What is being asked |
Scan the records below for the string "contacts" and return every line where it appears.

[Stored dataset items]
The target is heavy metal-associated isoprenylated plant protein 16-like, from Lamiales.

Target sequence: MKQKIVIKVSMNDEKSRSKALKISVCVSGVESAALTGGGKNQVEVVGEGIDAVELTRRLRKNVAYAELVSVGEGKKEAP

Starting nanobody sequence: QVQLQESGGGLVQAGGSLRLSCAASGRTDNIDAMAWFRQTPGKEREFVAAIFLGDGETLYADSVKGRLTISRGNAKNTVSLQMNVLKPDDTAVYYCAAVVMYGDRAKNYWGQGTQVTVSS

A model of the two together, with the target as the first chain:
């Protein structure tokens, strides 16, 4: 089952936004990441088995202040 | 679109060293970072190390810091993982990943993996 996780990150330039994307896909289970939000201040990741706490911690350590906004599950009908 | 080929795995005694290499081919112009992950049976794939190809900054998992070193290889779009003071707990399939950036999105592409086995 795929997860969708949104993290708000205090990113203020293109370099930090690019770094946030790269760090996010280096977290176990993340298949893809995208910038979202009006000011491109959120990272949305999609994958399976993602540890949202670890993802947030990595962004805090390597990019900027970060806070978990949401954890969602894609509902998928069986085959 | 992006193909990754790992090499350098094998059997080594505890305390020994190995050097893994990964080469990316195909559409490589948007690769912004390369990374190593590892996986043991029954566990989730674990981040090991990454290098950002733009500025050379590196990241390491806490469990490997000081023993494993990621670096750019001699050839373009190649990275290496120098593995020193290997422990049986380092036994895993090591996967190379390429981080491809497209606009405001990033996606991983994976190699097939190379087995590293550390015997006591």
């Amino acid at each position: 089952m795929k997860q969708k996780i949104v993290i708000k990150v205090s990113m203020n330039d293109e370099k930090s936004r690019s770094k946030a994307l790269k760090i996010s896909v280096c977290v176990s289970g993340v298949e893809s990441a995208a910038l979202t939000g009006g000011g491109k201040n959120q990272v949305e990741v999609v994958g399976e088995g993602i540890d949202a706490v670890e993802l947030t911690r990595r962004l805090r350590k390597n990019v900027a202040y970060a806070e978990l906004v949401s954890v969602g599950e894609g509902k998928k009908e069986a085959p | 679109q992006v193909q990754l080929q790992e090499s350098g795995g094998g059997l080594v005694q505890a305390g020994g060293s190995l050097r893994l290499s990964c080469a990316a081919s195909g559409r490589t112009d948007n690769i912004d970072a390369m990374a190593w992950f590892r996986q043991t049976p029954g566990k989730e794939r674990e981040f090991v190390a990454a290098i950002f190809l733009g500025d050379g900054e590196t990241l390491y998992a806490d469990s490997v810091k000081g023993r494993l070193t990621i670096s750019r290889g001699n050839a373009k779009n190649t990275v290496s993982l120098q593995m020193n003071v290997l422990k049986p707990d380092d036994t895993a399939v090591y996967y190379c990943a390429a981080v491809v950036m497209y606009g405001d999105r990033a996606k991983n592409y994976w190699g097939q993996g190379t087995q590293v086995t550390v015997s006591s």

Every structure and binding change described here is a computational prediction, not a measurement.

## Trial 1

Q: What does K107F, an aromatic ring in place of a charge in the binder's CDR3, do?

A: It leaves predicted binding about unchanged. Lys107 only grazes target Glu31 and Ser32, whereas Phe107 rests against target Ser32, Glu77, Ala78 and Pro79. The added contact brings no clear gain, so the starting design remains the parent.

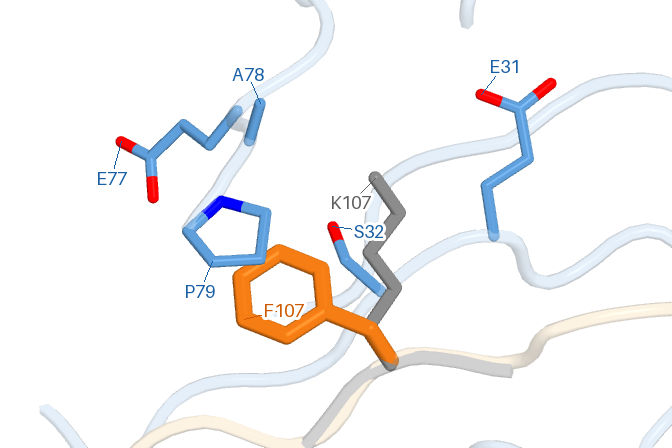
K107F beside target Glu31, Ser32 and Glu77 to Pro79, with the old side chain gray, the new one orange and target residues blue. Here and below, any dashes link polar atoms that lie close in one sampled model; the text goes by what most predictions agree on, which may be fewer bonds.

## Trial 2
--
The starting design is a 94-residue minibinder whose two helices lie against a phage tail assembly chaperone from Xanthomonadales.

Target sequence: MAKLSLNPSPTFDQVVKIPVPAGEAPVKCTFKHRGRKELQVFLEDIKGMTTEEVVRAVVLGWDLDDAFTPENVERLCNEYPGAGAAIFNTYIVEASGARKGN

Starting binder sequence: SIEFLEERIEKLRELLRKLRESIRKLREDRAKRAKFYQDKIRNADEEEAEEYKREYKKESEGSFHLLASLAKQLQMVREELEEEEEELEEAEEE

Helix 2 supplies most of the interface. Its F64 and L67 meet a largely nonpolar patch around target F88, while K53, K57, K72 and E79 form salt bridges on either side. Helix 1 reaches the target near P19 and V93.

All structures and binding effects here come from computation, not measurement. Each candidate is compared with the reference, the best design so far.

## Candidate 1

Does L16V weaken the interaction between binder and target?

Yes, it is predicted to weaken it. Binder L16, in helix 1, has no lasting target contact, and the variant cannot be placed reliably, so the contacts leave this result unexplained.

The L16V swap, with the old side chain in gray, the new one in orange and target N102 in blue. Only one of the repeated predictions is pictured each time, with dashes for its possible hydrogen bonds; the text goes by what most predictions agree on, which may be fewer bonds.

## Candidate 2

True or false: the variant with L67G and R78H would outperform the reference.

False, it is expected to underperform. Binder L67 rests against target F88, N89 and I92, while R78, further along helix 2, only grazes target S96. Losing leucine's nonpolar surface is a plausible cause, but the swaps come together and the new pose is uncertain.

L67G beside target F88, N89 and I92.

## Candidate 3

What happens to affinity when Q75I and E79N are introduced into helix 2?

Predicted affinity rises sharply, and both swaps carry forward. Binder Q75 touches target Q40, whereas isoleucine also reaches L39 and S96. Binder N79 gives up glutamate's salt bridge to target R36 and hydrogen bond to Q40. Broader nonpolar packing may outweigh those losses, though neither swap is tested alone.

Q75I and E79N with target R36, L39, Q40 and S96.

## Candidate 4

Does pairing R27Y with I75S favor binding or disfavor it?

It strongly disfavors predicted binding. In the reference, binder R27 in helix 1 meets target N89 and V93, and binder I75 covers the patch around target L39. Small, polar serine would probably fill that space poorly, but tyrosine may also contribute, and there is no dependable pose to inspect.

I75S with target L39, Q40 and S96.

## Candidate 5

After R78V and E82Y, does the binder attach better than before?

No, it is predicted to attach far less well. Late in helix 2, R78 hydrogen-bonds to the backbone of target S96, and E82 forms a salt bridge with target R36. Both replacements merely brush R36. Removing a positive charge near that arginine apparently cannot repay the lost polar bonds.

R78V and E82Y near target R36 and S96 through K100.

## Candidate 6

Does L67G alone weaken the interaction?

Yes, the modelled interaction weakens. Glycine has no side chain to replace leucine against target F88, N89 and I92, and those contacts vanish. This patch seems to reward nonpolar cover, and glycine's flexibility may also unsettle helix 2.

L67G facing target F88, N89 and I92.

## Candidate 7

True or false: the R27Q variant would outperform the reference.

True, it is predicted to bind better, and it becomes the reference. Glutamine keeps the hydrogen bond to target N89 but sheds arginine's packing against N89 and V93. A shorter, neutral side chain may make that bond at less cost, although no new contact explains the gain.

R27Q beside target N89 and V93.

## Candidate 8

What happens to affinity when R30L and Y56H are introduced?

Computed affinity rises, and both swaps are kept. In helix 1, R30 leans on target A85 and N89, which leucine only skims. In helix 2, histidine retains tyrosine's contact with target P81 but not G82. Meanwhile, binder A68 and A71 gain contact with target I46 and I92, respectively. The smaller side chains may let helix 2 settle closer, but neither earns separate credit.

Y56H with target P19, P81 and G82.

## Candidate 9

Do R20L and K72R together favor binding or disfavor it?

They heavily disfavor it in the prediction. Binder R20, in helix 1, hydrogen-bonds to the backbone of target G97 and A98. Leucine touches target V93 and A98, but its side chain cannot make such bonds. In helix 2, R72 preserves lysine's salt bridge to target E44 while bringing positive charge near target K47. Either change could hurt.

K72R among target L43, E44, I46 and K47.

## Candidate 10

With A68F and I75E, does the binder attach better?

Response |
Yes, it is predicted to weaken it. Binder L16, in helix 1, has no lasting target contact, and the variant cannot be placed reliably, so the contacts leave this result unexplained.
Yes, the modelled interaction weakens. Glycine has no side chain to replace leucine against target F88, N89 and I92, and those contacts vanish. This patch seems to reward nonpolar cover, and glycine's flexibility may also unsettle helix 2.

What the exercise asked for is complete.